** EXERCISE BRIEF **
Lines in the records below that contain the word "DDDDDDDDSEEDRRRRRRRRAALFRRLIRVARSYLLRSNGGPPSIEAILAVAQRLFRLVMFLLNGIDGEDEEEDRARRRARRR" must each be copied.

BEGIN

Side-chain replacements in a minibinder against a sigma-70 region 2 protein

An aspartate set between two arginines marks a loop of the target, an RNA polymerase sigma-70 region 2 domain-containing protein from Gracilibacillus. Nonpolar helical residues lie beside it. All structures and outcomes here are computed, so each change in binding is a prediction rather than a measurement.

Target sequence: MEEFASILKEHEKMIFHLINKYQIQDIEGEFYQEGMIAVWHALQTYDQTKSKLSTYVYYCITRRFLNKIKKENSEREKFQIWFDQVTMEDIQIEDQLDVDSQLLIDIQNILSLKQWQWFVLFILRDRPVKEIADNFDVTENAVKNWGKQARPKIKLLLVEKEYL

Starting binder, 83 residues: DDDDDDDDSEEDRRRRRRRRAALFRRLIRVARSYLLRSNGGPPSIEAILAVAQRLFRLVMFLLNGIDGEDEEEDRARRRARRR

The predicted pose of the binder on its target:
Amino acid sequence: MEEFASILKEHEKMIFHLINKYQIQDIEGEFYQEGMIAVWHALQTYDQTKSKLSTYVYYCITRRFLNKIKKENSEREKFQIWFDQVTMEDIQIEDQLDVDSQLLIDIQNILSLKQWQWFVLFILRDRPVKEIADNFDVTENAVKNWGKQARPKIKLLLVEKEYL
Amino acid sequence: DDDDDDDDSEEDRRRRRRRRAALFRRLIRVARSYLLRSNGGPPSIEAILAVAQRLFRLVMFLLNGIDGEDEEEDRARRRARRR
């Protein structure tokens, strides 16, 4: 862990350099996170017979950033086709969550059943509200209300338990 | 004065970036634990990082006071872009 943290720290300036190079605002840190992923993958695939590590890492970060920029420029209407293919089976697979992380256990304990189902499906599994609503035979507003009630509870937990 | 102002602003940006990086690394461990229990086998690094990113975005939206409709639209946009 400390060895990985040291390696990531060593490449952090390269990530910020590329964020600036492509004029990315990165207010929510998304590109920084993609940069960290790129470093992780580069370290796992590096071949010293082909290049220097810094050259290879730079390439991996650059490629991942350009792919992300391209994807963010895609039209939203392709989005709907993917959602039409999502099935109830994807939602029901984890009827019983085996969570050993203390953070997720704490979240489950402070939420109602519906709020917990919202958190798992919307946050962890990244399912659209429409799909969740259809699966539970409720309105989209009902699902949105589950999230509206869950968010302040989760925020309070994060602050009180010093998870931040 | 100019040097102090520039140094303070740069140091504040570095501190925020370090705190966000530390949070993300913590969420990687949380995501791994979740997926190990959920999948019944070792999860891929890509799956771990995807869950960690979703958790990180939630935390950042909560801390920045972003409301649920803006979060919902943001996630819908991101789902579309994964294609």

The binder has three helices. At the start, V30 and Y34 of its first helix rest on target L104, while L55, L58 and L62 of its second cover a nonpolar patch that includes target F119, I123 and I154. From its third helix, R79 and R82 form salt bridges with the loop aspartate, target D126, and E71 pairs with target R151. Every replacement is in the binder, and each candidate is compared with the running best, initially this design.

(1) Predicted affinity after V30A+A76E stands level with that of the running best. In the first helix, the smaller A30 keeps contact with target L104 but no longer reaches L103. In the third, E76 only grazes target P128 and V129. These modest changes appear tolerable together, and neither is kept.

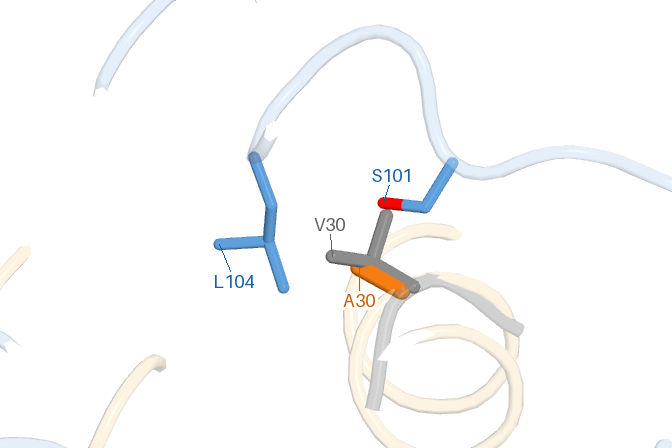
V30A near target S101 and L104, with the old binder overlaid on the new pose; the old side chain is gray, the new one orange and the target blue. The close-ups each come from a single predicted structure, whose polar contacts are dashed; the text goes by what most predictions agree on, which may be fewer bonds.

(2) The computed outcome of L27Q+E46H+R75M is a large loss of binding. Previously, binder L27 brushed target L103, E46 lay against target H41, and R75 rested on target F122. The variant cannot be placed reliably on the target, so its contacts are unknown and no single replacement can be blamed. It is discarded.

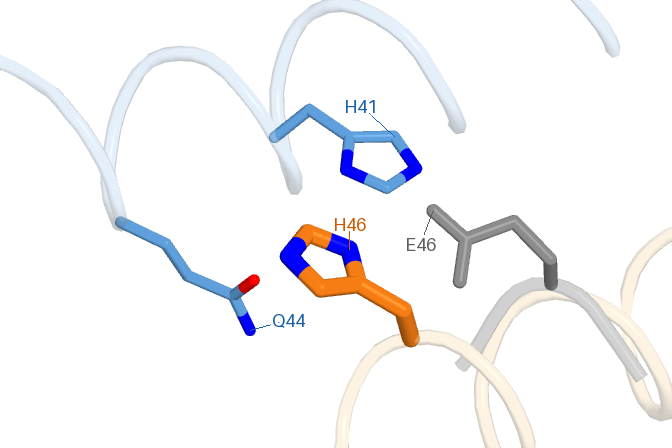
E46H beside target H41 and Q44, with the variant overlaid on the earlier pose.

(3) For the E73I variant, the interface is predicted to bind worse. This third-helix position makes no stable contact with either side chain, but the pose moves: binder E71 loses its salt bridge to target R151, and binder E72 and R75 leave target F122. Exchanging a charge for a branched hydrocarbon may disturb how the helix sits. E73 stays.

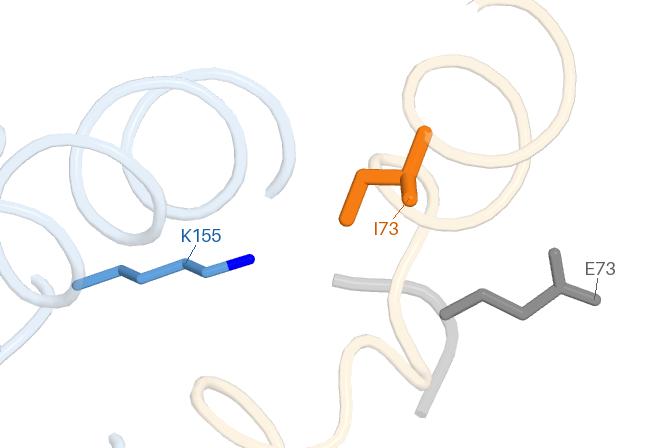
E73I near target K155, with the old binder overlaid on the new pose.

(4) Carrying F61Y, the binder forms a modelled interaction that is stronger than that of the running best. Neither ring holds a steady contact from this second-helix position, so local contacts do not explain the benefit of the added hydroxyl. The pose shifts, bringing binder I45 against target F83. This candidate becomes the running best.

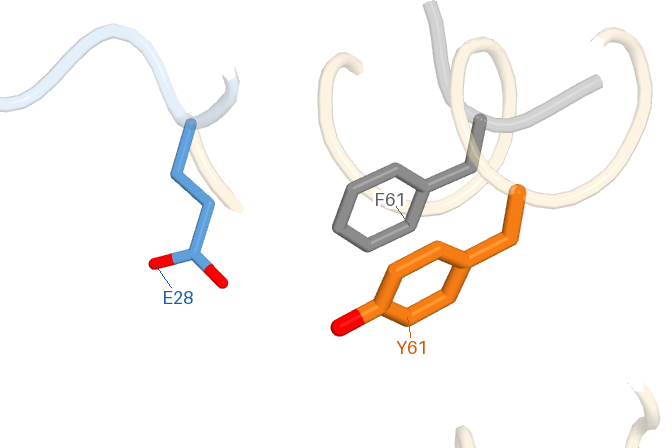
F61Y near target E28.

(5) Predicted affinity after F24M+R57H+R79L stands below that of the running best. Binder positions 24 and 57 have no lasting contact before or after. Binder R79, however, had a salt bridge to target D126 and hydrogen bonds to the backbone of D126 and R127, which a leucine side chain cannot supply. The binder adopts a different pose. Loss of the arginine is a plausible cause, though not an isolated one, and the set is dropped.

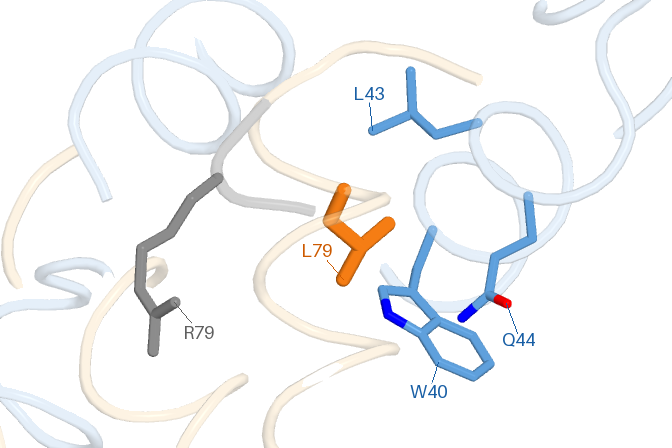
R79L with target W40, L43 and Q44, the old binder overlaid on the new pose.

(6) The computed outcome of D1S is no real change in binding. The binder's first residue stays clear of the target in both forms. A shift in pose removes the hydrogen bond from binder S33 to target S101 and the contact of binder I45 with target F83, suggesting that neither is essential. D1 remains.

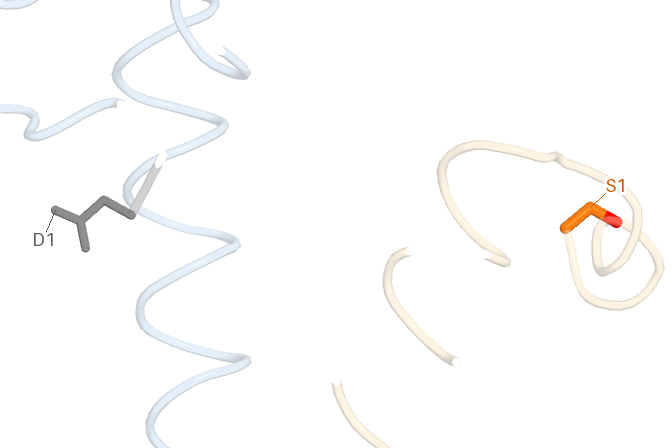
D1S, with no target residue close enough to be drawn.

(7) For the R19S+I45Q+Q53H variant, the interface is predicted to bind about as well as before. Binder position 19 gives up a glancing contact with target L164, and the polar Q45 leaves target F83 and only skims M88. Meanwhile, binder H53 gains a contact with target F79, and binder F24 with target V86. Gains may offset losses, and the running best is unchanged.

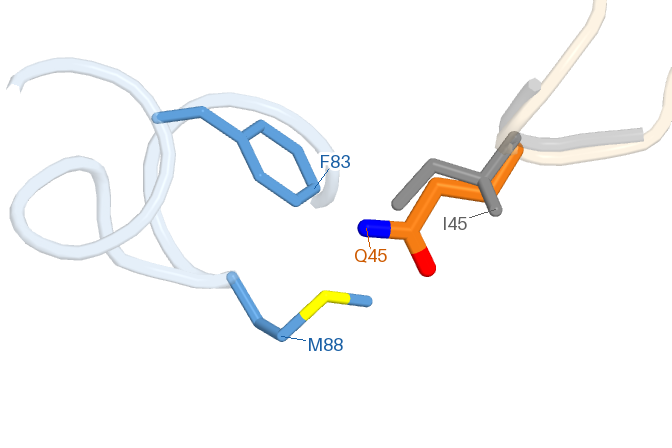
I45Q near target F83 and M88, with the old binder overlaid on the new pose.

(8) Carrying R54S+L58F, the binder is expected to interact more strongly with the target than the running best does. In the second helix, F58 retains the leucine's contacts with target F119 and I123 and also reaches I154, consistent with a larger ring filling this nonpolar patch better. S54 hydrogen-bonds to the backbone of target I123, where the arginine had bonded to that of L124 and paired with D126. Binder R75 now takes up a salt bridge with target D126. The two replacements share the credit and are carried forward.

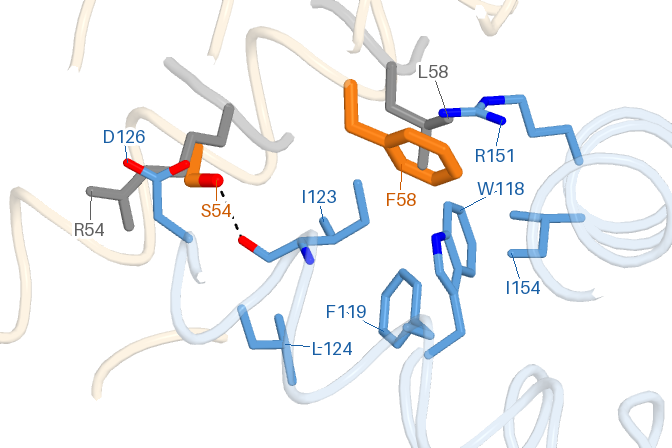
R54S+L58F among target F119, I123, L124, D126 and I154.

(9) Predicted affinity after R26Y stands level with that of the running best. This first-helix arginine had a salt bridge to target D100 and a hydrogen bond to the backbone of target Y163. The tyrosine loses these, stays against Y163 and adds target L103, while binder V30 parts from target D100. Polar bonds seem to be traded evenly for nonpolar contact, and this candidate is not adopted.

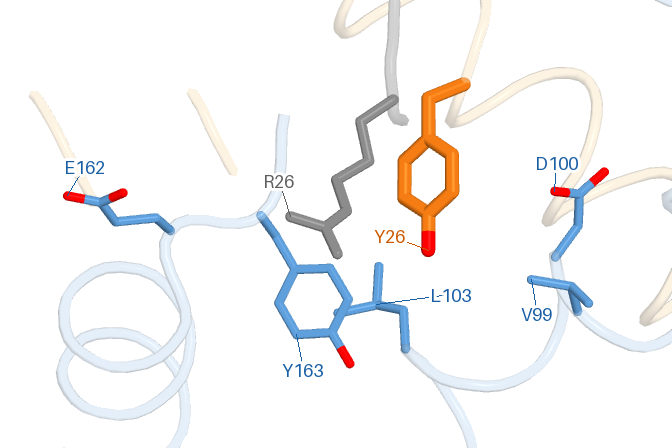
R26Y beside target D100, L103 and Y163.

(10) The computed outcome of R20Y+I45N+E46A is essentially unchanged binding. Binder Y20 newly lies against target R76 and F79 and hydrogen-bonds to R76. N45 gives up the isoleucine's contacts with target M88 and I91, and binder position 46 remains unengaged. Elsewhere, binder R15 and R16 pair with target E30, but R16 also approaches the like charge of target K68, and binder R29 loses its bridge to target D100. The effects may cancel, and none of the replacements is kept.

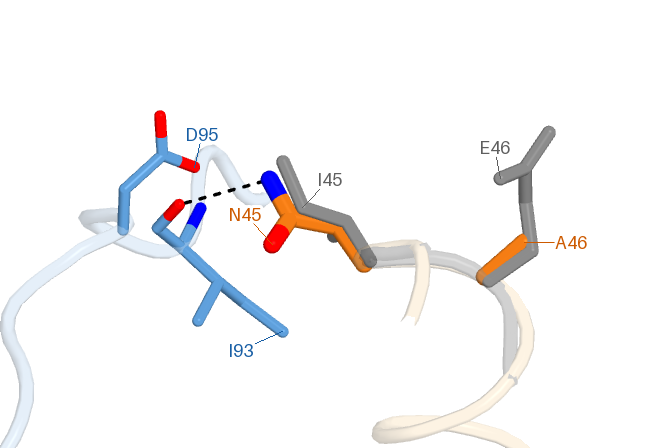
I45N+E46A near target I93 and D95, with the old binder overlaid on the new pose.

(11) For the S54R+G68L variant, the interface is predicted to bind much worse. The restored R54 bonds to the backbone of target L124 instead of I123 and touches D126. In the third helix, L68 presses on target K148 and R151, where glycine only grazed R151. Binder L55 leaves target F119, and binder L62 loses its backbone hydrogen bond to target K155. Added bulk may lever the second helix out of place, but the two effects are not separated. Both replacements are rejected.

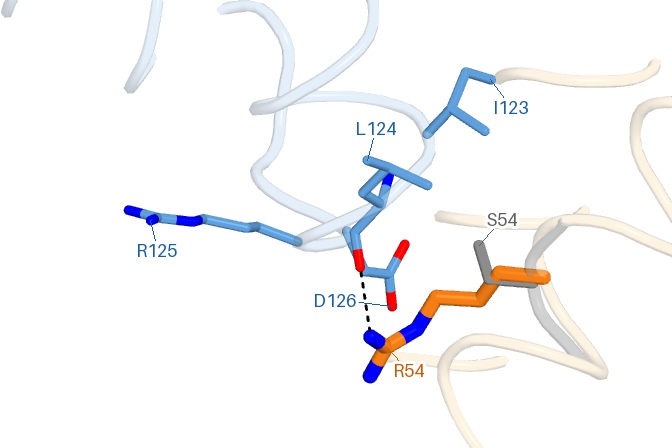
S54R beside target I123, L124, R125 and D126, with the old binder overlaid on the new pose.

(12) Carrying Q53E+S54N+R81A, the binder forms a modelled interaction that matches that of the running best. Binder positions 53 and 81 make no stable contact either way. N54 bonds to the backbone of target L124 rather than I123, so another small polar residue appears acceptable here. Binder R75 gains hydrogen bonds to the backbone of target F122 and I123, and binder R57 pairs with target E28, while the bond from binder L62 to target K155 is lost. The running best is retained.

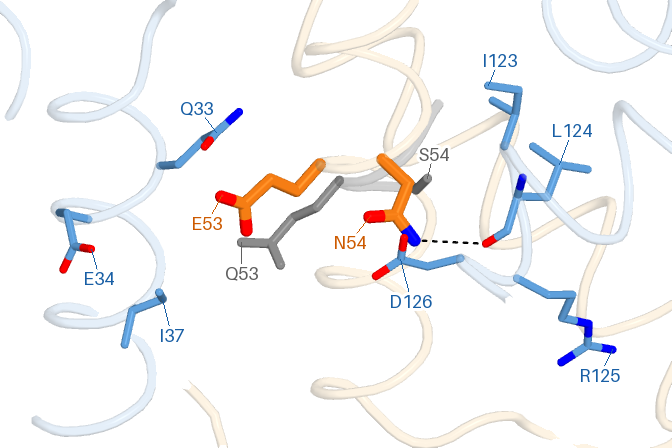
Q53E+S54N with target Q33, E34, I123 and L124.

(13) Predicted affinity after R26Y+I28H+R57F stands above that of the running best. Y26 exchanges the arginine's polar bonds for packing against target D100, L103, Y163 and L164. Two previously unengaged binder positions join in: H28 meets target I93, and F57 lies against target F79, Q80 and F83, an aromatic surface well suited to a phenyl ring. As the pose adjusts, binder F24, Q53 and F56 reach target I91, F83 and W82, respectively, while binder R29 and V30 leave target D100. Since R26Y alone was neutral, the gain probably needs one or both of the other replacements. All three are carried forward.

END

** SOLUTION BELOW **
Starting binder, 83 residues: DDDDDDDDSEEDRRRRRRRRAALFRRLIRVARSYLLRSNGGPPSIEAILAVAQRLFRLVMFLLNGIDGEDEEEDRARRRARRR
Amino acid sequence: DDDDDDDDSEEDRRRRRRRRAALFRRLIRVARSYLLRSNGGPPSIEAILAVAQRLFRLVMFLLNGIDGEDEEEDRARRRARRR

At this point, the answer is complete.